只见李天择嘴角勾起,竟是放肆地细细将柳雁飞从头看到了脚,然后说道:“想不到柳将军竟是如此迷人。”

“原来殿下也是个只知道看衣装的人!”柳雁飞无视他那放肆的赤*裸*裸的挑衅目光,故意嗤笑一声说道,“无论是男装还是女装,我都是我!”

李天择对柳雁飞的回答居然是一副颇为满意的样子。“柳将军说的是呢!就是穿上红装,你也依然是那个纵横沙场,杀敌无数的柳雁飞柳将军!”只是,他接下来就眯起了眼睛,同情模样地摇了摇头,道,“可惜了,可惜了。”

柳雁飞瞧着他:“殿下可惜什么?”

“可惜柳将军带军克敌这么多年,为楚国立下了汗马功劳,居然就这样被送给了‘克妻’的皇太孙。”
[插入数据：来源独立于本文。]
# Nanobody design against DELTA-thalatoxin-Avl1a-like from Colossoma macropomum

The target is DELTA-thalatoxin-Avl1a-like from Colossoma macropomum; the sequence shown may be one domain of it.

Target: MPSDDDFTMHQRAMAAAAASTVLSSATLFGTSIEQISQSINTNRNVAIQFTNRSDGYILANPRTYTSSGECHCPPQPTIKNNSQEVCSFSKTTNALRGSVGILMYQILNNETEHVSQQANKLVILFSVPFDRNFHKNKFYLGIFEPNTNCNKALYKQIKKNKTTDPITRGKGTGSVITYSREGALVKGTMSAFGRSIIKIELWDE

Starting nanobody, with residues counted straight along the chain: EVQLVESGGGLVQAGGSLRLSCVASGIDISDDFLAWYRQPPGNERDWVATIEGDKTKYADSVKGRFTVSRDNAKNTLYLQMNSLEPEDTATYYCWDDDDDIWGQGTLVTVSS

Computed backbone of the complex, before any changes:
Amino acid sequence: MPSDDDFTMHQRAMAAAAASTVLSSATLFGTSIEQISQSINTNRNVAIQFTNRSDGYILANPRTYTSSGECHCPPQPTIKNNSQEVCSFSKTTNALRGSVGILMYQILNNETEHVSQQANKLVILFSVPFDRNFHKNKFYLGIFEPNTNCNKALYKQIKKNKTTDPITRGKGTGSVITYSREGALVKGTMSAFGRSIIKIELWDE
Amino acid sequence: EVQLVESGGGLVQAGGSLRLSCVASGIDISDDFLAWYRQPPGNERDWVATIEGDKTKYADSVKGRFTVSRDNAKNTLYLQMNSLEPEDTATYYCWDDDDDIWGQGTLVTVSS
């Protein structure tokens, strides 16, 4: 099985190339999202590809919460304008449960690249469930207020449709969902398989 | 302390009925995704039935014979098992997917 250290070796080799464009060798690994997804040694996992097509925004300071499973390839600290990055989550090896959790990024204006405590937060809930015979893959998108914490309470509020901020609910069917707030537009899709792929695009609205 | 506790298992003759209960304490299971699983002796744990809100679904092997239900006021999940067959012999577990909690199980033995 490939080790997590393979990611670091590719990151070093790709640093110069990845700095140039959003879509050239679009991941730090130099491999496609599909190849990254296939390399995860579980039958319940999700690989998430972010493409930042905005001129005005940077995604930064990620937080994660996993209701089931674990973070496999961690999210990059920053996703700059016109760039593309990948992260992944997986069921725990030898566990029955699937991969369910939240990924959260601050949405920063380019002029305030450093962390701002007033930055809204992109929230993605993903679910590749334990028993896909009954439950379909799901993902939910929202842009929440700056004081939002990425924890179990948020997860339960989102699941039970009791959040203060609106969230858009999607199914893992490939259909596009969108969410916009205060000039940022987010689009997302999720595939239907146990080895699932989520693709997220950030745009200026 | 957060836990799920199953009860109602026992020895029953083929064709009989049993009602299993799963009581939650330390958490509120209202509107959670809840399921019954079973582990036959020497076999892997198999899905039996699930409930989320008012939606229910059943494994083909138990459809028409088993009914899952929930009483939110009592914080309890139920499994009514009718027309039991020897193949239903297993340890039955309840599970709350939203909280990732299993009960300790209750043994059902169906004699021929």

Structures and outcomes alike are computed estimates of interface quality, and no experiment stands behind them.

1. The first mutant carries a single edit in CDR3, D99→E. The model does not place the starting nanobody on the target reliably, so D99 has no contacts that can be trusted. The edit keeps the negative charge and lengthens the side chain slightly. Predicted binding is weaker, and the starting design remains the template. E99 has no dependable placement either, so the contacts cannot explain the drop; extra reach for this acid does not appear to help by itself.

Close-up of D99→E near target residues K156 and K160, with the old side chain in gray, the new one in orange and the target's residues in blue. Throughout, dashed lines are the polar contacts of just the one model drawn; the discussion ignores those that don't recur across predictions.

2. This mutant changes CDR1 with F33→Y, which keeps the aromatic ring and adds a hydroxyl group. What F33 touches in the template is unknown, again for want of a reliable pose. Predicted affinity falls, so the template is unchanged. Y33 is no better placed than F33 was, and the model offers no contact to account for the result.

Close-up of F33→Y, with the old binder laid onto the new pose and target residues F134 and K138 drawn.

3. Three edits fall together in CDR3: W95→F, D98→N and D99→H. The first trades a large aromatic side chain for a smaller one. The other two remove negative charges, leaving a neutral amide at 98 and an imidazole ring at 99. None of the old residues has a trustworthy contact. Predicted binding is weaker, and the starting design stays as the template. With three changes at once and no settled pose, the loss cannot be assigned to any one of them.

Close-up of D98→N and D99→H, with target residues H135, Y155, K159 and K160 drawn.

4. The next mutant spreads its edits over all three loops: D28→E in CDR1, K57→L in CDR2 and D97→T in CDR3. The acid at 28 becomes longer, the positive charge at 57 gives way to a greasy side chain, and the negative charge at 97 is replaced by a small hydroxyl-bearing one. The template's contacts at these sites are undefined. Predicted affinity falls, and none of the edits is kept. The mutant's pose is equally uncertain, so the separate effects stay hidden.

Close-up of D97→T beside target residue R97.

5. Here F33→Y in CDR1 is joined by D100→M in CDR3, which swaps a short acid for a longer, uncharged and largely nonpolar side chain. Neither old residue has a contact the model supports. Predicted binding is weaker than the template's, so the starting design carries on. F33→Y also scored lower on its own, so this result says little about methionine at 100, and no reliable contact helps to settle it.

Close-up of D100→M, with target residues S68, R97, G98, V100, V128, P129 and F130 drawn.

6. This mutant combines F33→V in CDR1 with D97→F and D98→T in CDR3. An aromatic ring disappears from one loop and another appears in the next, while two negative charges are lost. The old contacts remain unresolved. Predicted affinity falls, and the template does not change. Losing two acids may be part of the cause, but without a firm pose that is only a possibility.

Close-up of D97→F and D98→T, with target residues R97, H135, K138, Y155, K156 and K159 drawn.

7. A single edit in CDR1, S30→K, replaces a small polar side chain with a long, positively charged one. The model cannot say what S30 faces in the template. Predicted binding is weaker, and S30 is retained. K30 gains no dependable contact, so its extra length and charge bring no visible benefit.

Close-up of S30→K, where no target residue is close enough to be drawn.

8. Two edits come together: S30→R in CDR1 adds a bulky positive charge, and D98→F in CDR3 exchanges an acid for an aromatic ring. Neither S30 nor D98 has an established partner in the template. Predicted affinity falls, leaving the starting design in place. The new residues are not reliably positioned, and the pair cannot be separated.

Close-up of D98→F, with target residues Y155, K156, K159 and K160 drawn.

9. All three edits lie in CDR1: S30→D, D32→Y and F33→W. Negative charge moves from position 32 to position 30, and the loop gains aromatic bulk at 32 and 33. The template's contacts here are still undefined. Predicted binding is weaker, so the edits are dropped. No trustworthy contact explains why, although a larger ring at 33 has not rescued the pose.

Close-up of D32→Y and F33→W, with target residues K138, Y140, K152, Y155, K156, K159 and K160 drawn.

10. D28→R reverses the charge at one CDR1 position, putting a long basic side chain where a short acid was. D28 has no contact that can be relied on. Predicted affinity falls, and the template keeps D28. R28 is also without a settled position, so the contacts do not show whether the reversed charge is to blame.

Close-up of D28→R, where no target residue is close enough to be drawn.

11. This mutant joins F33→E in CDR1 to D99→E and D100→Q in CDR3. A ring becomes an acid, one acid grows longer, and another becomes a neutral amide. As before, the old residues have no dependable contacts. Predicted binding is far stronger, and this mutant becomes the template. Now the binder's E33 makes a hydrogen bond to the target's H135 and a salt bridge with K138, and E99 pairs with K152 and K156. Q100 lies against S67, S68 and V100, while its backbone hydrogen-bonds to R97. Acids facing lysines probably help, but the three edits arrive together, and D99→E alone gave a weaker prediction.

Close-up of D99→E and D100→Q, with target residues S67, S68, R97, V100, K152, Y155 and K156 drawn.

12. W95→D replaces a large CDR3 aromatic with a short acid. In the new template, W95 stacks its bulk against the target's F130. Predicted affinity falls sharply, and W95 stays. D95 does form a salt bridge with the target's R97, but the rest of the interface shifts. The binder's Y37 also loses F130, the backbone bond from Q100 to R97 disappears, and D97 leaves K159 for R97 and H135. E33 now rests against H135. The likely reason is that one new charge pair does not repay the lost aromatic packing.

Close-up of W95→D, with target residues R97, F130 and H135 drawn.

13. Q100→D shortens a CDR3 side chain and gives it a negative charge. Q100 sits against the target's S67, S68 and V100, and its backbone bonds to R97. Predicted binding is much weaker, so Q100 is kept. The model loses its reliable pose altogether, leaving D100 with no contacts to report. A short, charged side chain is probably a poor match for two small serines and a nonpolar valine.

柳雁飞听着就笑了出来。明摆着让那李天择知道,她根本就不信这个。

却是那李天择继续道:“瞧瞧那些家伙,打从你进来后,就没人敢过来跟你打声招呼,就是那长安公主……”他哈哈笑了两声,“虽说是过来迎接你了,但是,没见她跟你讲了两句话后,就急着要逃走?”李天择凑到了柳雁飞的耳边,“人人自危,不敢靠你太近,怕老天不长眼,令他们无辜陪你下葬!柳将军,这样的你还不可怜?依我说,你年纪轻轻,何必要因为一道圣旨白白送去了性命?何不跟我去西姜国,我定保你一辈子平平安安,而且,皇太孙能给你的,我也能给你!”他的声音越来越轻,嘴也越凑越近,那说话的温热气息就吐在了她的耳上,令她耳朵痒痒的。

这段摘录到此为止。